Contemporary survey research requires a sophisticated approach to sampling.
The basic intuition behind sampling for survey research has long rested on the idea of simple random sampling (SRS). The process behind SRS is straightforward: the researcher has a complete listing of the population, and then using some type of randomization device selects a subset of observations from that population list for the survey sample. If the list is accurate and complete, and the researcher has has sufficient resources to contact and interview every observation on that list, then this methodology will typically produce reliable survey results.
But in today’s world, many complications arise that render SRS impossible or overly costly to implement. For example, many of the customer lists that businesses and organizations maintain are incomplete: a list might only have telephone numbers or email addresses for a fraction of those customers on the list because many may not be willing to provide their contact information. If the customers who do not give their phone numbers or email addresses are indeed different from those who do (they are older, or wealthier, for example) that means that the list with contact information is biased.

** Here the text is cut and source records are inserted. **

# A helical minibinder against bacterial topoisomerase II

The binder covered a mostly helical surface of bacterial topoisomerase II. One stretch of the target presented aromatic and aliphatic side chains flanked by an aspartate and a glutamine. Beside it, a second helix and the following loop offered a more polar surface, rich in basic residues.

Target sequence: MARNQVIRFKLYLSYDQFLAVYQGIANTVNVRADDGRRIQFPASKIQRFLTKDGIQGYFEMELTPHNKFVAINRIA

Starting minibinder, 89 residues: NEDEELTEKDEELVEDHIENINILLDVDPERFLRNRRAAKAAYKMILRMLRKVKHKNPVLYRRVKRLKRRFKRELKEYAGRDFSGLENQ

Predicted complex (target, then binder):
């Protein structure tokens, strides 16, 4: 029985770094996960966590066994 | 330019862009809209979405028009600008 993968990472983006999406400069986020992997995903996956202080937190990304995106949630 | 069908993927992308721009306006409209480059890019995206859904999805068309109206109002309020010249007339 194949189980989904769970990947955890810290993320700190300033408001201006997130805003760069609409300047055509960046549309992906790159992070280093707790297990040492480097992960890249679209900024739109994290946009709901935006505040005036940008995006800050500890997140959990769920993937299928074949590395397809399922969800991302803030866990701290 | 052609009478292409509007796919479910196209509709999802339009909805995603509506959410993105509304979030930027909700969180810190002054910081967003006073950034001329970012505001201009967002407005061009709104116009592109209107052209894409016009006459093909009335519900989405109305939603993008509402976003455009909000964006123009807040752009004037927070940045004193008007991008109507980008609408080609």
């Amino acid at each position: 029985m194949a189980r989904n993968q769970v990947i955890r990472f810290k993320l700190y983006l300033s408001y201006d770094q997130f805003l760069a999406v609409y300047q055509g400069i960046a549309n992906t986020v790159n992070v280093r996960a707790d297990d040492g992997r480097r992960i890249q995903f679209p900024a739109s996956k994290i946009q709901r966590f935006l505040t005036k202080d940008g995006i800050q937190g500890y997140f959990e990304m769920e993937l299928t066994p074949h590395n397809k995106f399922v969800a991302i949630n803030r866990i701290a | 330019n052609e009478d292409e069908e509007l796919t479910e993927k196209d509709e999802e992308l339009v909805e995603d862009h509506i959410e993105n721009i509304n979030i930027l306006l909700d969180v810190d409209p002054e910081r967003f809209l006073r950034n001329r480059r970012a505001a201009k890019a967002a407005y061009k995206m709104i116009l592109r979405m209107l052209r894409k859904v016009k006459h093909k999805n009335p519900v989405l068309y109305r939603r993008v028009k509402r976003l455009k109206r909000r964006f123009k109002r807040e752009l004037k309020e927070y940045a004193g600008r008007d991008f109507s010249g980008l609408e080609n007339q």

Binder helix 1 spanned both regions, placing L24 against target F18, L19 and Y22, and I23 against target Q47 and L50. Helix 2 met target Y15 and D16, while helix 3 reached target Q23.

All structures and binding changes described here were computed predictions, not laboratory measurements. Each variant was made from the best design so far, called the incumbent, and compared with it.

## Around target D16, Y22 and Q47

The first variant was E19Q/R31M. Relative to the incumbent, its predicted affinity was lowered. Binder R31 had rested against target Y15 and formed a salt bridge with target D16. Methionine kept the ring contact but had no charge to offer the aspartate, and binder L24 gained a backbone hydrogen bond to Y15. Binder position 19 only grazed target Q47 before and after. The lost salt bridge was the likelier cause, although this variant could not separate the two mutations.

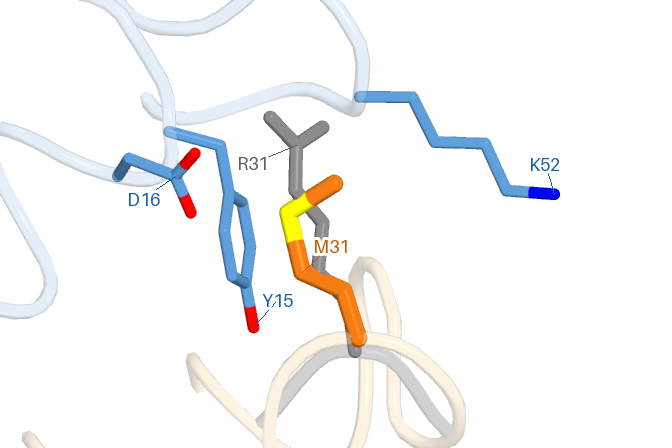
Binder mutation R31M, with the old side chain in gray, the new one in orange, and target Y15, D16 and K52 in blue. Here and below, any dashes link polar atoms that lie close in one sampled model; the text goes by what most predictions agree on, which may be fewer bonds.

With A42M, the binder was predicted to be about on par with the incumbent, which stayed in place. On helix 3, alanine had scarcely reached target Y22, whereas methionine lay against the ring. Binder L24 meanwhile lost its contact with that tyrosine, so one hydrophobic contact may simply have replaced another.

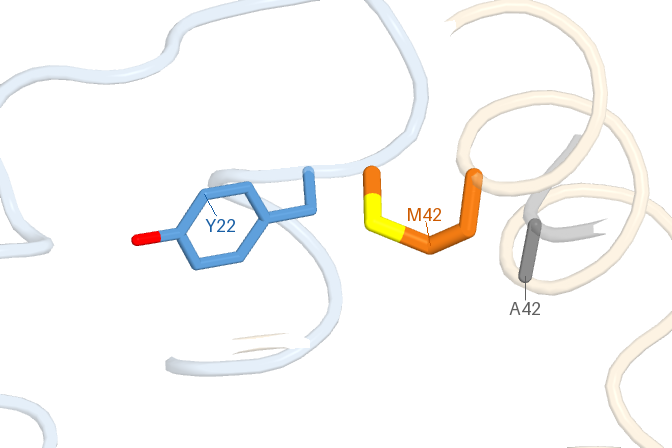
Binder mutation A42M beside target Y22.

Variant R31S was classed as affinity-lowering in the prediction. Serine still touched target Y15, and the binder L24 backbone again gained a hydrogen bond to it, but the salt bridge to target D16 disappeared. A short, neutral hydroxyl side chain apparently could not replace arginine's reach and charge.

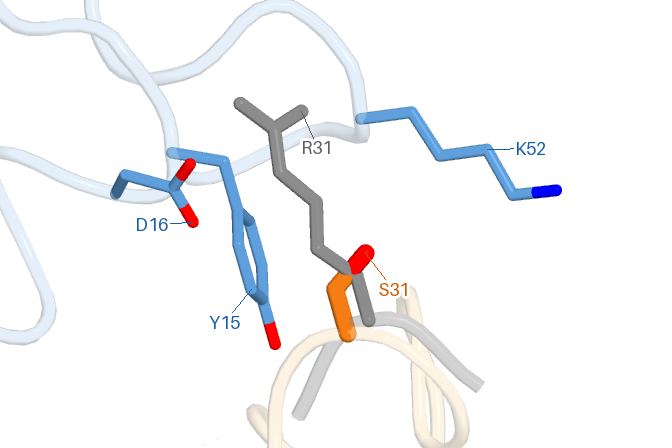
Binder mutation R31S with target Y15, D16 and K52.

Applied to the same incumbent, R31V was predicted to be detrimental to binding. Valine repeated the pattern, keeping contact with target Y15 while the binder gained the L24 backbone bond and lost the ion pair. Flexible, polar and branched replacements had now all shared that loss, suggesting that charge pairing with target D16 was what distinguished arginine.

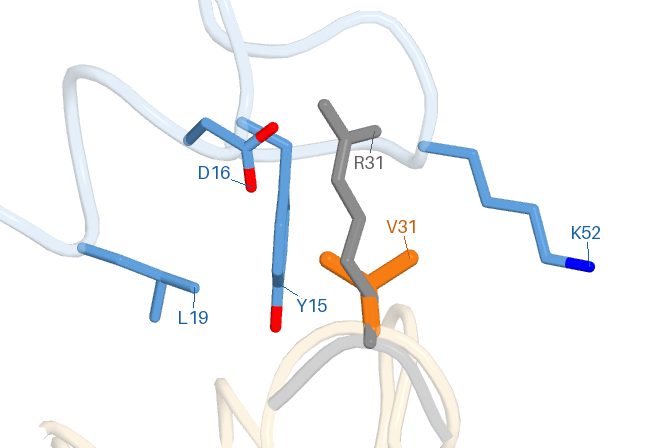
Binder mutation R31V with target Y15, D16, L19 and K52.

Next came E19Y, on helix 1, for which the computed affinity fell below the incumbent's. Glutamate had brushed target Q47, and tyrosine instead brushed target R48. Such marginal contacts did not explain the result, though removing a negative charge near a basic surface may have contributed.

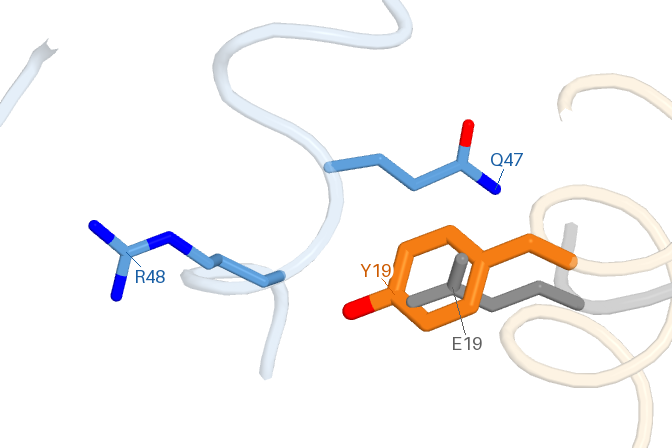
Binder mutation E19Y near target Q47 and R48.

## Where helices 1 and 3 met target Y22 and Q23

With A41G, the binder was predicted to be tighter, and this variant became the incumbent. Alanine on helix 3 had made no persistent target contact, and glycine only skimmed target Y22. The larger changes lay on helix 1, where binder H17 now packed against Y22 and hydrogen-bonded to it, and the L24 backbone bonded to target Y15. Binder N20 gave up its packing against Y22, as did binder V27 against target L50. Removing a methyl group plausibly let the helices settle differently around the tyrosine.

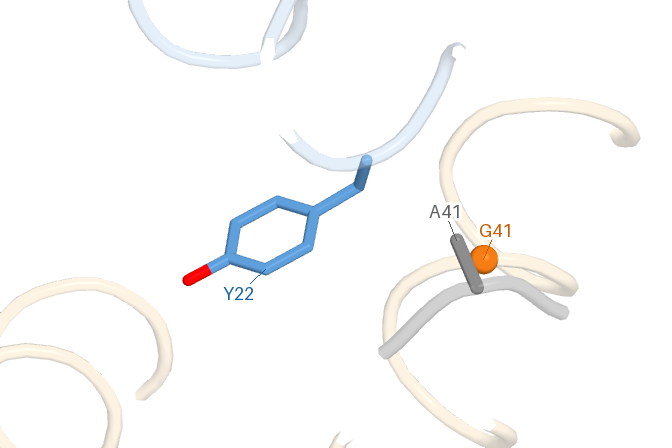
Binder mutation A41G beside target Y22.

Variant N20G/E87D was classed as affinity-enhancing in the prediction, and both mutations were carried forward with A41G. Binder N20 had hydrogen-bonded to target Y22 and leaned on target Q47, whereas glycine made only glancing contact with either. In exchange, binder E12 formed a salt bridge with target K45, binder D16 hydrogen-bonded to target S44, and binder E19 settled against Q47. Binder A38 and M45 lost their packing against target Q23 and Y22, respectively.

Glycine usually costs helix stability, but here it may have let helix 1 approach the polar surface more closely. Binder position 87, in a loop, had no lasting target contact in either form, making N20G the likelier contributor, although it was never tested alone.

One way to resolve the biased list problem is to send that list to a firm that specializes in the augmentation or appending of contact information; while that may produce a complete list, such an approach can be costly and may not be as accurate as needed for the subsequent survey problem.
Our team has developed sampling approaches that can be used for situations like these. We also have expertise dealing with problems that can arise during sampling or survey implementation, like significant compliance or non-response problems. The Pivotal Targeting team has substantial experience working with complex survey designs, especially those that include experimental treatments embedded within the survey.